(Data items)
---*---
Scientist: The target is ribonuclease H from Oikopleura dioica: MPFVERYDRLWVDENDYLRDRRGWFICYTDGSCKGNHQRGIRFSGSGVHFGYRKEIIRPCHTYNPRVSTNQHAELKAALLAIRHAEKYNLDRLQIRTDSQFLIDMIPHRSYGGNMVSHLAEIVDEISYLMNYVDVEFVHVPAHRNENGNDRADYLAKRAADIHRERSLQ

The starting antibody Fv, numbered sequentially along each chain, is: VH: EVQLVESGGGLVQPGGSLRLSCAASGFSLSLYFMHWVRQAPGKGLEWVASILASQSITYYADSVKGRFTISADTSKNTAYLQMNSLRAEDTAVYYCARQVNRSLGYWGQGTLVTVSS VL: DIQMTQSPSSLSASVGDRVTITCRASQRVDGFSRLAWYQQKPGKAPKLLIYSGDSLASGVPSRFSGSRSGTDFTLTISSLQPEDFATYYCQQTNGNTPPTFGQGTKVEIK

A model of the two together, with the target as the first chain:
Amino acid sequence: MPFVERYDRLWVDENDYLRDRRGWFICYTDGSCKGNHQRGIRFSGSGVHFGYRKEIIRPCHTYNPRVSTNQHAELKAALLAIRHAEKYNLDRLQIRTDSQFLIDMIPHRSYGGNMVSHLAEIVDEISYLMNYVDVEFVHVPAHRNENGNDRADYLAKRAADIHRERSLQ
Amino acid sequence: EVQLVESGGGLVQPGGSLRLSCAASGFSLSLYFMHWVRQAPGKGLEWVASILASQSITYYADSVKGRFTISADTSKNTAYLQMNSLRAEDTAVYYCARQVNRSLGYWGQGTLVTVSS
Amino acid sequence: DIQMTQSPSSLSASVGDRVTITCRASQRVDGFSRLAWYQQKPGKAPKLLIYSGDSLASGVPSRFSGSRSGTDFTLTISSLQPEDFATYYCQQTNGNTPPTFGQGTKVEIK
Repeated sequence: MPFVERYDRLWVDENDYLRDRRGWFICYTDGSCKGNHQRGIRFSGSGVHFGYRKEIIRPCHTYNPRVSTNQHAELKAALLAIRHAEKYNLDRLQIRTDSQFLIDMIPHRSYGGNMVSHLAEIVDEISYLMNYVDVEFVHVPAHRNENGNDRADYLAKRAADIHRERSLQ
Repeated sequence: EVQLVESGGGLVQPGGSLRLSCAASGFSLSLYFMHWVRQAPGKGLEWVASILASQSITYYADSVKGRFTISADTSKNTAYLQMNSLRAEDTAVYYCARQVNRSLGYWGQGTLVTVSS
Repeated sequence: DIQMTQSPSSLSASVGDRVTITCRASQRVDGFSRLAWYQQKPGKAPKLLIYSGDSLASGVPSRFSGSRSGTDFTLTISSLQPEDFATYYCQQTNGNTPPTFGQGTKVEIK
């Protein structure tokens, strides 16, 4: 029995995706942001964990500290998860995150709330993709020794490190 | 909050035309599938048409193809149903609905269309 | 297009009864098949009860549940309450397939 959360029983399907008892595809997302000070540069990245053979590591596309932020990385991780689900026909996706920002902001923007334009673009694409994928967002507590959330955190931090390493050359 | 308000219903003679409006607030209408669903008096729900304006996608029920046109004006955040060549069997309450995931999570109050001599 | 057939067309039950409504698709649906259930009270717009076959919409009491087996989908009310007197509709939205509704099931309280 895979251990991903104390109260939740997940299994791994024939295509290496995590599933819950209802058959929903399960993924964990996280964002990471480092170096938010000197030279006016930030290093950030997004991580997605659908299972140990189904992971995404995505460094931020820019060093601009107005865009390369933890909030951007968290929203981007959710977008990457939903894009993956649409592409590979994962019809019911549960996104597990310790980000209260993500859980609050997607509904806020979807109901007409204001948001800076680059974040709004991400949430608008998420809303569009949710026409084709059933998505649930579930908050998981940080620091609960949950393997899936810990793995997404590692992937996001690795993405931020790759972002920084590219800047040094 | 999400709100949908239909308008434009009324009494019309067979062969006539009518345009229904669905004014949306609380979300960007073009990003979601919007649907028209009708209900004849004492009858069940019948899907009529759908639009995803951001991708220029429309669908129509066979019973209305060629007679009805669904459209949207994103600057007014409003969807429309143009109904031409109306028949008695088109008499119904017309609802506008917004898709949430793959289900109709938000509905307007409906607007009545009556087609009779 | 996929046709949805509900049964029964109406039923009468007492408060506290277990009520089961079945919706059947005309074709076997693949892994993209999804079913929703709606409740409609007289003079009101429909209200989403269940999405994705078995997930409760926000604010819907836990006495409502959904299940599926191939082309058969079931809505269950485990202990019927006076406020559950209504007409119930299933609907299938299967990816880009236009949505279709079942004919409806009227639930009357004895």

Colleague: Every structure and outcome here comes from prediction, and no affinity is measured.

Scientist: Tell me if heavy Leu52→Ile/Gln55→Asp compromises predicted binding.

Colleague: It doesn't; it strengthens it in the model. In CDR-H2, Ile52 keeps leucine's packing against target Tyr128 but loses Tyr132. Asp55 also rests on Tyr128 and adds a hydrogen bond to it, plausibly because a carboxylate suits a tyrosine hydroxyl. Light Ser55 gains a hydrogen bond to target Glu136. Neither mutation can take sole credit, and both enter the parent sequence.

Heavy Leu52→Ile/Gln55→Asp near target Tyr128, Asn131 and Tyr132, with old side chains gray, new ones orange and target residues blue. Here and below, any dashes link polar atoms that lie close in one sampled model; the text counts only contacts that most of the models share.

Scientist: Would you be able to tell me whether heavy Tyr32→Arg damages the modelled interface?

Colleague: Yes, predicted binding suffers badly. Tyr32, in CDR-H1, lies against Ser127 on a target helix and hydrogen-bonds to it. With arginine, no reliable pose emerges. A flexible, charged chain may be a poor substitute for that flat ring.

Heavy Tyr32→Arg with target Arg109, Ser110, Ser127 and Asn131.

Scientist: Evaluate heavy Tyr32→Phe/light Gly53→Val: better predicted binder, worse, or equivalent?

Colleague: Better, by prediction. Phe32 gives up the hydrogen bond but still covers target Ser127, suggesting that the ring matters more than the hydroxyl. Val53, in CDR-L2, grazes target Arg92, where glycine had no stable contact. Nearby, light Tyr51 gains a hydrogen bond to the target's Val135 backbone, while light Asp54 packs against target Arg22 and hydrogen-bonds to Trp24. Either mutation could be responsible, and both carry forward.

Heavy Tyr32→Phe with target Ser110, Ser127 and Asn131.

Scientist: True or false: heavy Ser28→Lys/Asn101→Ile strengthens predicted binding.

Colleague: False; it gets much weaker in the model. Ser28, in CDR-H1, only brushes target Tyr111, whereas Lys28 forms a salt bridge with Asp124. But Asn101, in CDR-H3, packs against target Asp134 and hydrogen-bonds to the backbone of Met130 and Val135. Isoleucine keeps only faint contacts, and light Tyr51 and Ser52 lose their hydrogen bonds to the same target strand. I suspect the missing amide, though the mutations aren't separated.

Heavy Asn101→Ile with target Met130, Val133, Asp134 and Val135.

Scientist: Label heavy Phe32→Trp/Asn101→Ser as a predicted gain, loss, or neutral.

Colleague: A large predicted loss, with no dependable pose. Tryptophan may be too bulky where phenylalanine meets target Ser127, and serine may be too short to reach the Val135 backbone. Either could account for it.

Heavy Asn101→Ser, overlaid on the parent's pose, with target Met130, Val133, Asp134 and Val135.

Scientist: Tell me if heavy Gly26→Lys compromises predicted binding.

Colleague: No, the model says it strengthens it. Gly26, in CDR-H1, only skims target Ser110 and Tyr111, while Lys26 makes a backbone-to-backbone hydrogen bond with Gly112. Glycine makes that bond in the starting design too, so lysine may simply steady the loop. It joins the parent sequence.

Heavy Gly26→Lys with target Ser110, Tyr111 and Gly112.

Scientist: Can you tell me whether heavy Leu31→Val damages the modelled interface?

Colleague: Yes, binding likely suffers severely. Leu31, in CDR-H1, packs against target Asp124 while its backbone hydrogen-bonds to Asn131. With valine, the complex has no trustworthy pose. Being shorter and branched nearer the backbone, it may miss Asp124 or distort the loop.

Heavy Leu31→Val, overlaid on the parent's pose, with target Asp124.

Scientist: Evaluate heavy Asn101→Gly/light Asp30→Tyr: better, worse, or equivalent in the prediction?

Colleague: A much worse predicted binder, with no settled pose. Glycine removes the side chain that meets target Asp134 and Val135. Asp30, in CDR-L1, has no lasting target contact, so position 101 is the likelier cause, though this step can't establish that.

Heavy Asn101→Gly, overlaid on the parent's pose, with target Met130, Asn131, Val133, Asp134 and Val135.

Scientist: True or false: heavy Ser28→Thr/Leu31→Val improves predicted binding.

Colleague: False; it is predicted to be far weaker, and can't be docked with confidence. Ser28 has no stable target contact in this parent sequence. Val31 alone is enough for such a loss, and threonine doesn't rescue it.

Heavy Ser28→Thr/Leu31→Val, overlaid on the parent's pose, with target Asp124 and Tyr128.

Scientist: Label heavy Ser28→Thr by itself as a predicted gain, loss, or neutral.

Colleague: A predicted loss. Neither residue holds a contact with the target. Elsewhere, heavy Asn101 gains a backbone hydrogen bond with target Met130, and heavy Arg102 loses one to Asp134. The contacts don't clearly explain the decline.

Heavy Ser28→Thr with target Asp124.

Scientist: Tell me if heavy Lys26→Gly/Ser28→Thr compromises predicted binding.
---*---
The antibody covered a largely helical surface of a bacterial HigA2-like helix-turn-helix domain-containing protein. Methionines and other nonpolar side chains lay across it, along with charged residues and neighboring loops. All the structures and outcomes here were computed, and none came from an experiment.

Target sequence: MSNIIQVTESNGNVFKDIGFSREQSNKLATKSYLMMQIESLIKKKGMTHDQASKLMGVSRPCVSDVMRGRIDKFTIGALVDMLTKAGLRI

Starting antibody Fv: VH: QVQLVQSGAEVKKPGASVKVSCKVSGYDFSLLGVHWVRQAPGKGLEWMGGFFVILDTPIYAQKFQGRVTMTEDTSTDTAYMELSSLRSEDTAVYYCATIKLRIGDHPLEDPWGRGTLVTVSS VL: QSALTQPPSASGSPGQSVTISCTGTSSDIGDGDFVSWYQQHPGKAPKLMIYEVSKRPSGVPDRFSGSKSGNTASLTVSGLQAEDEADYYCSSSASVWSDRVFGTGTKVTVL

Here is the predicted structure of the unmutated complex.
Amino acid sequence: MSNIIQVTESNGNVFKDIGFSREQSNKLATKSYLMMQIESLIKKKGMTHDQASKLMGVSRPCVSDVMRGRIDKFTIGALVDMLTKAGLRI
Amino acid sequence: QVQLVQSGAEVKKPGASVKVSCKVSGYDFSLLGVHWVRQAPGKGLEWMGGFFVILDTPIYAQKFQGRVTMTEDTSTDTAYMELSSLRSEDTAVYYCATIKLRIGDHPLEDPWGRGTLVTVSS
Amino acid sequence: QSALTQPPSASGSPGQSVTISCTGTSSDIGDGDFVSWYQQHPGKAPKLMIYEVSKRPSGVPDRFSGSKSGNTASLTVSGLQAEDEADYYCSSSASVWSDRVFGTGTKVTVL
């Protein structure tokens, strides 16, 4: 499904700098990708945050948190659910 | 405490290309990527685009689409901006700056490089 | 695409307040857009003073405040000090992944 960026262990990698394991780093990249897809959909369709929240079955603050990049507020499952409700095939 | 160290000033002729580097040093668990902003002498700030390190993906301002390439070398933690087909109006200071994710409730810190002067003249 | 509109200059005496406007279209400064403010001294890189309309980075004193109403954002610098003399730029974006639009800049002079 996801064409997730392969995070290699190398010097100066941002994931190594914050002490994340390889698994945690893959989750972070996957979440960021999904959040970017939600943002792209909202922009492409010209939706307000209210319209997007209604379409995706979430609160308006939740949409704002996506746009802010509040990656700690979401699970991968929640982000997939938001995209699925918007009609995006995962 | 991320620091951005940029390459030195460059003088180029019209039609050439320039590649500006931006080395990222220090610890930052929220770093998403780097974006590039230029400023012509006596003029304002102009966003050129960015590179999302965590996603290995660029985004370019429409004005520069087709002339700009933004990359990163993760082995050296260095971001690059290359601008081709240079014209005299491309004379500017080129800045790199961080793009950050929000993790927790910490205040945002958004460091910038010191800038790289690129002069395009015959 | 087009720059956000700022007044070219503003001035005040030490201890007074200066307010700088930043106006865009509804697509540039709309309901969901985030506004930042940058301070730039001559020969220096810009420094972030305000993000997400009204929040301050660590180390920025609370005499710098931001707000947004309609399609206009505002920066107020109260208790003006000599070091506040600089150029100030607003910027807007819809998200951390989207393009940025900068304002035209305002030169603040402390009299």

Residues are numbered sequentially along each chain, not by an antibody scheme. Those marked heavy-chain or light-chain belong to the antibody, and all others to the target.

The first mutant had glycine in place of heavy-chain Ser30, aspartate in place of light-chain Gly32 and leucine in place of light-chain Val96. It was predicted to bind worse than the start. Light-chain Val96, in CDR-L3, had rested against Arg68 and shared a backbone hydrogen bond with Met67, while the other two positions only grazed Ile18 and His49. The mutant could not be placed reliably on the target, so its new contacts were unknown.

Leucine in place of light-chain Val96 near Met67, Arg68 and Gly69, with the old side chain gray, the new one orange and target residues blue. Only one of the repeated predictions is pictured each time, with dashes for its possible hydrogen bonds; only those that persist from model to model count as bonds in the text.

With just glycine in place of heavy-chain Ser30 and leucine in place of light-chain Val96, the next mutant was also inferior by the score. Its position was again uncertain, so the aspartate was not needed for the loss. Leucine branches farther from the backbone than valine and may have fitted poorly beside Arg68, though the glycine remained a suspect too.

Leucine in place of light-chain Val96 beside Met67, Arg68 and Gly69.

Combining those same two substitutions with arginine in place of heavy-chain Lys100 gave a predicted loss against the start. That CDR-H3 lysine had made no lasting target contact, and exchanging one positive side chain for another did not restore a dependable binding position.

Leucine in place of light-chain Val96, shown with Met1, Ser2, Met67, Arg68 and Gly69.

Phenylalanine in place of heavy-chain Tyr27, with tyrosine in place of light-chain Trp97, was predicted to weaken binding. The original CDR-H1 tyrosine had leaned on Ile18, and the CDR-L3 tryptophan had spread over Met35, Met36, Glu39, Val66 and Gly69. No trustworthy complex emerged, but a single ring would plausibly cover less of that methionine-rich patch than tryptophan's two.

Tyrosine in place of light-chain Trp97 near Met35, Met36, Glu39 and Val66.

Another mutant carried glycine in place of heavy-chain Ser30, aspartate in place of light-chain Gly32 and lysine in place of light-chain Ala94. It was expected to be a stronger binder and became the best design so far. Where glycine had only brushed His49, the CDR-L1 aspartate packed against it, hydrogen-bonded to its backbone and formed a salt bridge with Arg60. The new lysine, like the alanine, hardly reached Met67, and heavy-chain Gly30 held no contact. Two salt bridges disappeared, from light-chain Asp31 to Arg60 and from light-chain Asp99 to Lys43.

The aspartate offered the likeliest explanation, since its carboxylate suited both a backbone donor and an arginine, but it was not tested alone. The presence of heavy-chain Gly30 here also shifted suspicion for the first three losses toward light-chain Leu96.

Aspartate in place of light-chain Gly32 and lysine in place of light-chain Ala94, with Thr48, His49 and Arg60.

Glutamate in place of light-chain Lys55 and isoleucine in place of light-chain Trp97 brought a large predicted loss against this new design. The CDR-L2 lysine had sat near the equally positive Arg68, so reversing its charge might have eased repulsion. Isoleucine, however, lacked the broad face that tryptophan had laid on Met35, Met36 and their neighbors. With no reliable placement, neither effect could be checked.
---*---
Task to complete
Line count for "numbered": count the lines of the records above that contain it and give only the number.

Response for this exercise
2